Start with user needs
- Write with a particular user in mind
- Ask yourself: what am I trying to say?
- What is the specific thing a user is trying to do?
- How can this page help him or her to achieve it quickly and easily?
- What response (if any) would you like?
The most important personas for the ICC website are: international journalist, national journalist (situation country), academic/lawyer, NGO legal officer, diplomat. Don't think about audiences though, think about activities. Find out more about the needs and frustrations of these users by reviewing the personas.
Active voice
Use the active voice rather than passive voice whenever possible.
Be concise
- Omit needless words
- Use short sentences (don't exceed 20 words)
- Don't create walls of text. Use sections (250 words max) with clear and informative headings
- Use bullet points and lists if appropriate
Clarity at all costs
- Try to start sentences with clear subject, verb and object
- Use strong verbs
- Change –ion nouns to verbs, e.g. the ICC is concerned with the protection of witnesses = the ICC protects witnesses
- Make everything you write speakable
- When answering a yes/no question, always start with “Yes” “No” or some form of maybe, such as “It depends” or “Not necessarily”. Start with the answer, not the background information
Don’t be stuffy
- Try to use the language of every day speech
- Avoid legalese, jargon, euphemisms, obscure Latin terms, unexplained acronyms and abbreviations
- Check the terms users search for and incorporate them. Take a look at the terms users have searched for most on the ICC website.
Don't duplicate information
Avoid including chunks of text when that text has been published elsewhere on the site. For example, refer to an article in the Rome Statute and link to the article rather than including the article in the text.

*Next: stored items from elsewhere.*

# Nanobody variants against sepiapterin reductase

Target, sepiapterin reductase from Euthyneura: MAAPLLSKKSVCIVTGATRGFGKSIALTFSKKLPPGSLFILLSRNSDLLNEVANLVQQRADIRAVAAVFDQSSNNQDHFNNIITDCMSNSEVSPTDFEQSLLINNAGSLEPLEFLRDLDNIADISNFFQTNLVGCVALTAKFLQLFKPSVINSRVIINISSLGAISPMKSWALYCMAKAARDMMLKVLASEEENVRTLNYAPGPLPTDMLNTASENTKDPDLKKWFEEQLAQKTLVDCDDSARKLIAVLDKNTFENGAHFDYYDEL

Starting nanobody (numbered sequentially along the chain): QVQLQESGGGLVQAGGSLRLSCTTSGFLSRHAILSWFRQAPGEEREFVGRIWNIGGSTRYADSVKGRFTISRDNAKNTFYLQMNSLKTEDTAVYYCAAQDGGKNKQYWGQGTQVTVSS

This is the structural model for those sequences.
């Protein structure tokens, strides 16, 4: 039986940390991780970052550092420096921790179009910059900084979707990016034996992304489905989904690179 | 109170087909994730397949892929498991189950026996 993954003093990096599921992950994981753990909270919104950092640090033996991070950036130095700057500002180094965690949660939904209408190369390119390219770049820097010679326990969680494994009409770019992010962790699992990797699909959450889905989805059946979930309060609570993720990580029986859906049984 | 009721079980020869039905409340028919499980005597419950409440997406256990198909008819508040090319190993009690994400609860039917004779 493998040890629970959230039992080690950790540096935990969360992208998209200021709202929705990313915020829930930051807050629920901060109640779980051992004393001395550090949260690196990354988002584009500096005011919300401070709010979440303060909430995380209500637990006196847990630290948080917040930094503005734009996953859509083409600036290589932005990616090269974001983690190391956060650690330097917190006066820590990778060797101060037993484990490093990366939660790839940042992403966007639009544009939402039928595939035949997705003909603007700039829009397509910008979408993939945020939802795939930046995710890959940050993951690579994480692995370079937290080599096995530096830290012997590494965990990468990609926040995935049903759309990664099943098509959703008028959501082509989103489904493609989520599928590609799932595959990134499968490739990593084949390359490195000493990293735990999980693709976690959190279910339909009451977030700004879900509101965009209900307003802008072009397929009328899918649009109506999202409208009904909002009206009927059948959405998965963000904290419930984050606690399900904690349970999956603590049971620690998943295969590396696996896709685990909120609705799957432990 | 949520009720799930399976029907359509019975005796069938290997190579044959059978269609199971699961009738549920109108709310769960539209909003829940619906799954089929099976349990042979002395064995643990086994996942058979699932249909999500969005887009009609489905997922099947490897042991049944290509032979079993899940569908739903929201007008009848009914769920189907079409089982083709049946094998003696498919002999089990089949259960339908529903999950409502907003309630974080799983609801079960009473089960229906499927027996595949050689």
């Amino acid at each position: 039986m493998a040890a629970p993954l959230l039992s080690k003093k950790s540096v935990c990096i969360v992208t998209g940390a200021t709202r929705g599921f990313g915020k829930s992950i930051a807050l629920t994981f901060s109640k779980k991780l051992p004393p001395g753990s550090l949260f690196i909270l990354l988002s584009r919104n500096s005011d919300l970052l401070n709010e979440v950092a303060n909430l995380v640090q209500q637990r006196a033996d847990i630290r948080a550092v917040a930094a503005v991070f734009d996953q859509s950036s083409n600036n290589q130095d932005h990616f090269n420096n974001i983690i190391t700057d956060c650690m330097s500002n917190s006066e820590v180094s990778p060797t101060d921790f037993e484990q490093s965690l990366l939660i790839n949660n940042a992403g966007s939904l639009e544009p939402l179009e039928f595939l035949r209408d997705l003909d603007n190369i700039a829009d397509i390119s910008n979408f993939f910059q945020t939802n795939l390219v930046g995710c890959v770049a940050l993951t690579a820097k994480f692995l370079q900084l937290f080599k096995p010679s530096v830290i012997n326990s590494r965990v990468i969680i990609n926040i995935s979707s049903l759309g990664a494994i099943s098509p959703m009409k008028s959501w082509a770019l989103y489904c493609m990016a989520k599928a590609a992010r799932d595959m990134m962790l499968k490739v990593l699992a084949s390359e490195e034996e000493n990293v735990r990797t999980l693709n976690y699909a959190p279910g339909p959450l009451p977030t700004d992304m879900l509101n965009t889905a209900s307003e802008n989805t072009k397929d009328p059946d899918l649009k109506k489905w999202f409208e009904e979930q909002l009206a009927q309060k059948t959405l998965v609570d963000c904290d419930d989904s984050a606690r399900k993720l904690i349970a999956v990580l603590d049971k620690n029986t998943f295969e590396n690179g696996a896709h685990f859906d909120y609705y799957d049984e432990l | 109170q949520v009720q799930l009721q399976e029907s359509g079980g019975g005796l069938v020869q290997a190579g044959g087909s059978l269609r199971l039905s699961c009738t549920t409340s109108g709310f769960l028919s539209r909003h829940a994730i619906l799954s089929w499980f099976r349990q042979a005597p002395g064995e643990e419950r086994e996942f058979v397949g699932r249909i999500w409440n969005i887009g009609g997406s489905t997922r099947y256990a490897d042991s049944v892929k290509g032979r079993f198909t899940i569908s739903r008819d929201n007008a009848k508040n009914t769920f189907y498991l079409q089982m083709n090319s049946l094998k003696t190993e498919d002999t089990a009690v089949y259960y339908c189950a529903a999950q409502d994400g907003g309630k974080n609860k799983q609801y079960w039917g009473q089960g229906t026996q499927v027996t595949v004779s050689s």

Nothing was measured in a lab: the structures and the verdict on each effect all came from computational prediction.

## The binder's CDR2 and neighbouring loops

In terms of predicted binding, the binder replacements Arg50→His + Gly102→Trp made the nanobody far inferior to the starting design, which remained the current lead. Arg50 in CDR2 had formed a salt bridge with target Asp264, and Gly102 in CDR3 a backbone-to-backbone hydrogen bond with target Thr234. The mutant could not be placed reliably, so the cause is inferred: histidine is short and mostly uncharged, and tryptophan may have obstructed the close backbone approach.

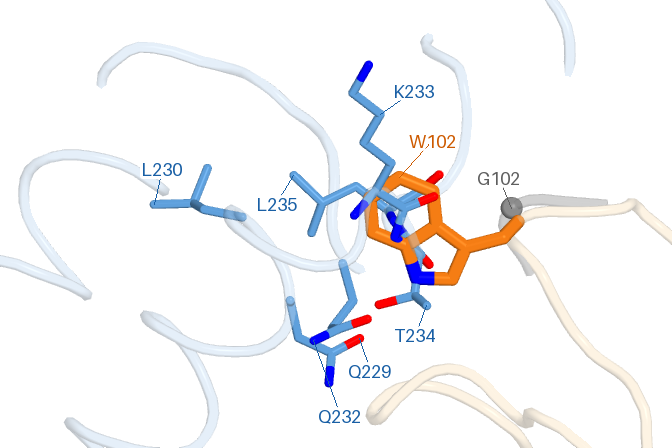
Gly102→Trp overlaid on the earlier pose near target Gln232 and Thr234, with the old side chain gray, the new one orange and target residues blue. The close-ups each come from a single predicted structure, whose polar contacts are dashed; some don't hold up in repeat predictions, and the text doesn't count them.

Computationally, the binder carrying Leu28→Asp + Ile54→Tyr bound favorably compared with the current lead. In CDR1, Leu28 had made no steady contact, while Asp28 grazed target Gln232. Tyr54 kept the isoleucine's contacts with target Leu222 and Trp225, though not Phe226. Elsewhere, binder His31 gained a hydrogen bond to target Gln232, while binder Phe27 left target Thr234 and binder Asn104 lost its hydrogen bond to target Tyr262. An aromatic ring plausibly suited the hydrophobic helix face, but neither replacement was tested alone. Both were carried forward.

In practice, there will always be a balance between providing context and explanation and linking to a reference, but the idea is to cut down the amount of text (c.f. current ICC site) and to avoid repetition across the site.
Think beyond text
Talk to PIDS if you think a certain section can be better communicated as a graph, image or video. We can delete entire paragraphs of texts with effective visuals.